• **What you will do**
Output all the data exactly as it appears below.
--------------------------------------------------
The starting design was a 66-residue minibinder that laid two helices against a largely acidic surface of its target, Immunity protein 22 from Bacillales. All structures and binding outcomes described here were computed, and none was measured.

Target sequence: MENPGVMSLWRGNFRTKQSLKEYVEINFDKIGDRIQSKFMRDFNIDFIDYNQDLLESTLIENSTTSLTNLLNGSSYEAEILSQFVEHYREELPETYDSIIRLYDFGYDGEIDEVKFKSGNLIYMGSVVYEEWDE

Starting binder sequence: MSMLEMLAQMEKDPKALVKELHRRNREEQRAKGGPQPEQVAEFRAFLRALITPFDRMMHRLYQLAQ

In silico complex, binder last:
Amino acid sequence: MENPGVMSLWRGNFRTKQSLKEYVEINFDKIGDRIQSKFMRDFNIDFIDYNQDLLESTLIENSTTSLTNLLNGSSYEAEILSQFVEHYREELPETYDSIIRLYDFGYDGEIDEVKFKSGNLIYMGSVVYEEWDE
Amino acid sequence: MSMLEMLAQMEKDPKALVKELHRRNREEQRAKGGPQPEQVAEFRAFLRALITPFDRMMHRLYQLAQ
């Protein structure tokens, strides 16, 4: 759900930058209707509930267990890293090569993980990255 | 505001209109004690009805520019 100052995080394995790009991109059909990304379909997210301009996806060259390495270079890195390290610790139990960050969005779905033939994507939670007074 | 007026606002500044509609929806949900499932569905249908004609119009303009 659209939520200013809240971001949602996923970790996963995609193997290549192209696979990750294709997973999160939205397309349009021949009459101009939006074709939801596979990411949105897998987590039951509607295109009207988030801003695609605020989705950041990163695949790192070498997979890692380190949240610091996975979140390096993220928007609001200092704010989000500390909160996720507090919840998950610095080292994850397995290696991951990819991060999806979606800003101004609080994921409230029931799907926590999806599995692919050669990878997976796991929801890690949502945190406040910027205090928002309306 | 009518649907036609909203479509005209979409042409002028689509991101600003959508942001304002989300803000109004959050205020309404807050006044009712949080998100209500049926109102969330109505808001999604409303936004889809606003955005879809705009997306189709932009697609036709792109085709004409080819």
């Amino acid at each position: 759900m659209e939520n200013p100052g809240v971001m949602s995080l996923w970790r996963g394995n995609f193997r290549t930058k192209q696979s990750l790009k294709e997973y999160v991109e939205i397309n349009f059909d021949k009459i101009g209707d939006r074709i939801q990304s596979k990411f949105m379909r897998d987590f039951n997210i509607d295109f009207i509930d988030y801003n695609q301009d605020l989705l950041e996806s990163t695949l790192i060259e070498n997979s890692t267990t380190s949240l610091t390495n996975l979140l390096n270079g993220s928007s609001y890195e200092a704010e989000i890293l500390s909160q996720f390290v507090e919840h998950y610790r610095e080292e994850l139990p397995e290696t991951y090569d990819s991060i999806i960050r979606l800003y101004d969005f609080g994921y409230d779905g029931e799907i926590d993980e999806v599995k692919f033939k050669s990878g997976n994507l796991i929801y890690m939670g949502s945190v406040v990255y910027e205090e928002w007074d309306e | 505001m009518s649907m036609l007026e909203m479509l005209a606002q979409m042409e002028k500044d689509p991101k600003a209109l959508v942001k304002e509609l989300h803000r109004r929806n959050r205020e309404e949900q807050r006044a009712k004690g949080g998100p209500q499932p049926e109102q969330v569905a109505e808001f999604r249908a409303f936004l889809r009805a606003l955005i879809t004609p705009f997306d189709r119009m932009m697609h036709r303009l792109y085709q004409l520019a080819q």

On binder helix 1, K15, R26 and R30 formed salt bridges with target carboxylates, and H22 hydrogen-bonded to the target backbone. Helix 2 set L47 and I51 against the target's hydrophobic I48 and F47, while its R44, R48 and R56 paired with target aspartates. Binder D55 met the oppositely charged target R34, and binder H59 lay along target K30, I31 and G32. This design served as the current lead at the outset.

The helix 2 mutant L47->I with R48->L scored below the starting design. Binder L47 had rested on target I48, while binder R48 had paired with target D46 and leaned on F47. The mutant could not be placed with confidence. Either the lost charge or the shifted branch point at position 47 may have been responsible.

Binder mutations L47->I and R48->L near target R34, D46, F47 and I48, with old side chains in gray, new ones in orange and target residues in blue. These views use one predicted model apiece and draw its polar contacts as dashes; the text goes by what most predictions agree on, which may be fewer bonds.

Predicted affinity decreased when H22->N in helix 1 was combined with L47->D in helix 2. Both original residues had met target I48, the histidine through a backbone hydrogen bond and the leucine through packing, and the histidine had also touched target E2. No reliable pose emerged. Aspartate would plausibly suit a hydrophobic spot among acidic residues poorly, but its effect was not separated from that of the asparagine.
--------------------------------------------------
• **Result for this exercise**
The starting design was a 66-residue minibinder that laid two helices against a largely acidic surface of its target, Immunity protein 22 from Bacillales. All structures and binding outcomes described here were computed, and none was measured.

Target sequence: MENPGVMSLWRGNFRTKQSLKEYVEINFDKIGDRIQSKFMRDFNIDFIDYNQDLLESTLIENSTTSLTNLLNGSSYEAEILSQFVEHYREELPETYDSIIRLYDFGYDGEIDEVKFKSGNLIYMGSVVYEEWDE

Starting binder sequence: MSMLEMLAQMEKDPKALVKELHRRNREEQRAKGGPQPEQVAEFRAFLRALITPFDRMMHRLYQLAQ

In silico complex, binder last:
Amino acid sequence: MENPGVMSLWRGNFRTKQSLKEYVEINFDKIGDRIQSKFMRDFNIDFIDYNQDLLESTLIENSTTSLTNLLNGSSYEAEILSQFVEHYREELPETYDSIIRLYDFGYDGEIDEVKFKSGNLIYMGSVVYEEWDE
Amino acid sequence: MSMLEMLAQMEKDPKALVKELHRRNREEQRAKGGPQPEQVAEFRAFLRALITPFDRMMHRLYQLAQ
């Protein structure tokens, strides 16, 4: 759900930058209707509930267990890293090569993980990255 | 505001209109004690009805520019 100052995080394995790009991109059909990304379909997210301009996806060259390495270079890195390290610790139990960050969005779905033939994507939670007074 | 007026606002500044509609929806949900499932569905249908004609119009303009 659209939520200013809240971001949602996923970790996963995609193997290549192209696979990750294709997973999160939205397309349009021949009459101009939006074709939801596979990411949105897998987590039951509607295109009207988030801003695609605020989705950041990163695949790192070498997979890692380190949240610091996975979140390096993220928007609001200092704010989000500390909160996720507090919840998950610095080292994850397995290696991951990819991060999806979606800003101004609080994921409230029931799907926590999806599995692919050669990878997976796991929801890690949502945190406040910027205090928002309306 | 009518649907036609909203479509005209979409042409002028689509991101600003959508942001304002989300803000109004959050205020309404807050006044009712949080998100209500049926109102969330109505808001999604409303936004889809606003955005879809705009997306189709932009697609036709792109085709004409080819």
């Amino acid at each position: 759900m659209e939520n200013p100052g809240v971001m949602s995080l996923w970790r996963g394995n995609f193997r290549t930058k192209q696979s990750l790009k294709e997973y999160v991109e939205i397309n349009f059909d021949k009459i101009g209707d939006r074709i939801q990304s596979k990411f949105m379909r897998d987590f039951n997210i509607d295109f009207i509930d988030y801003n695609q301009d605020l989705l950041e996806s990163t695949l790192i060259e070498n997979s890692t267990t380190s949240l610091t390495n996975l979140l390096n270079g993220s928007s609001y890195e200092a704010e989000i890293l500390s909160q996720f390290v507090e919840h998950y610790r610095e080292e994850l139990p397995e290696t991951y090569d990819s991060i999806i960050r979606l800003y101004d969005f609080g994921y409230d779905g029931e799907i926590d993980e999806v599995k692919f033939k050669s990878g997976n994507l796991i929801y890690m939670g949502s945190v406040v990255y910027e205090e928002w007074d309306e | 505001m009518s649907m036609l007026e909203m479509l005209a606002q979409m042409e002028k500044d689509p991101k600003a209109l959508v942001k304002e509609l989300h803000r109004r929806n959050r205020e309404e949900q807050r006044a009712k004690g949080g998100p209500q499932p049926e109102q969330v569905a109505e808001f999604r249908a409303f936004l889809r009805a606003l955005i879809t004609p705009f997306d189709r119009m932009m697609h036709r303009l792109y085709q004409l520019a080819q």

On binder helix 1, K15, R26 and R30 formed salt bridges with target carboxylates, and H22 hydrogen-bonded to the target backbone. Helix 2 set L47 and I51 against the target's hydrophobic I48 and F47, while its R44, R48 and R56 paired with target aspartates. Binder D55 met the oppositely charged target R34, and binder H59 lay along target K30, I31 and G32. This design served as the current lead at the outset.

The helix 2 mutant L47->I with R48->L scored below the starting design. Binder L47 had rested on target I48, while binder R48 had paired with target D46 and leaned on F47. The mutant could not be placed with confidence. Either the lost charge or the shifted branch point at position 47 may have been responsible.

Binder mutations L47->I and R48->L near target R34, D46, F47 and I48, with old side chains in gray, new ones in orange and target residues in blue. These views use one predicted model apiece and draw its polar contacts as dashes; the text goes by what most predictions agree on, which may be fewer bonds.

Predicted affinity decreased when H22->N in helix 1 was combined with L47->D in helix 2. Both original residues had met target I48, the histidine through a backbone hydrogen bond and the leucine through packing, and the histidine had also touched target E2. No reliable pose emerged. Aspartate would plausibly suit a hydrophobic spot among acidic residues poorly, but its effect was not separated from that of the asparagine.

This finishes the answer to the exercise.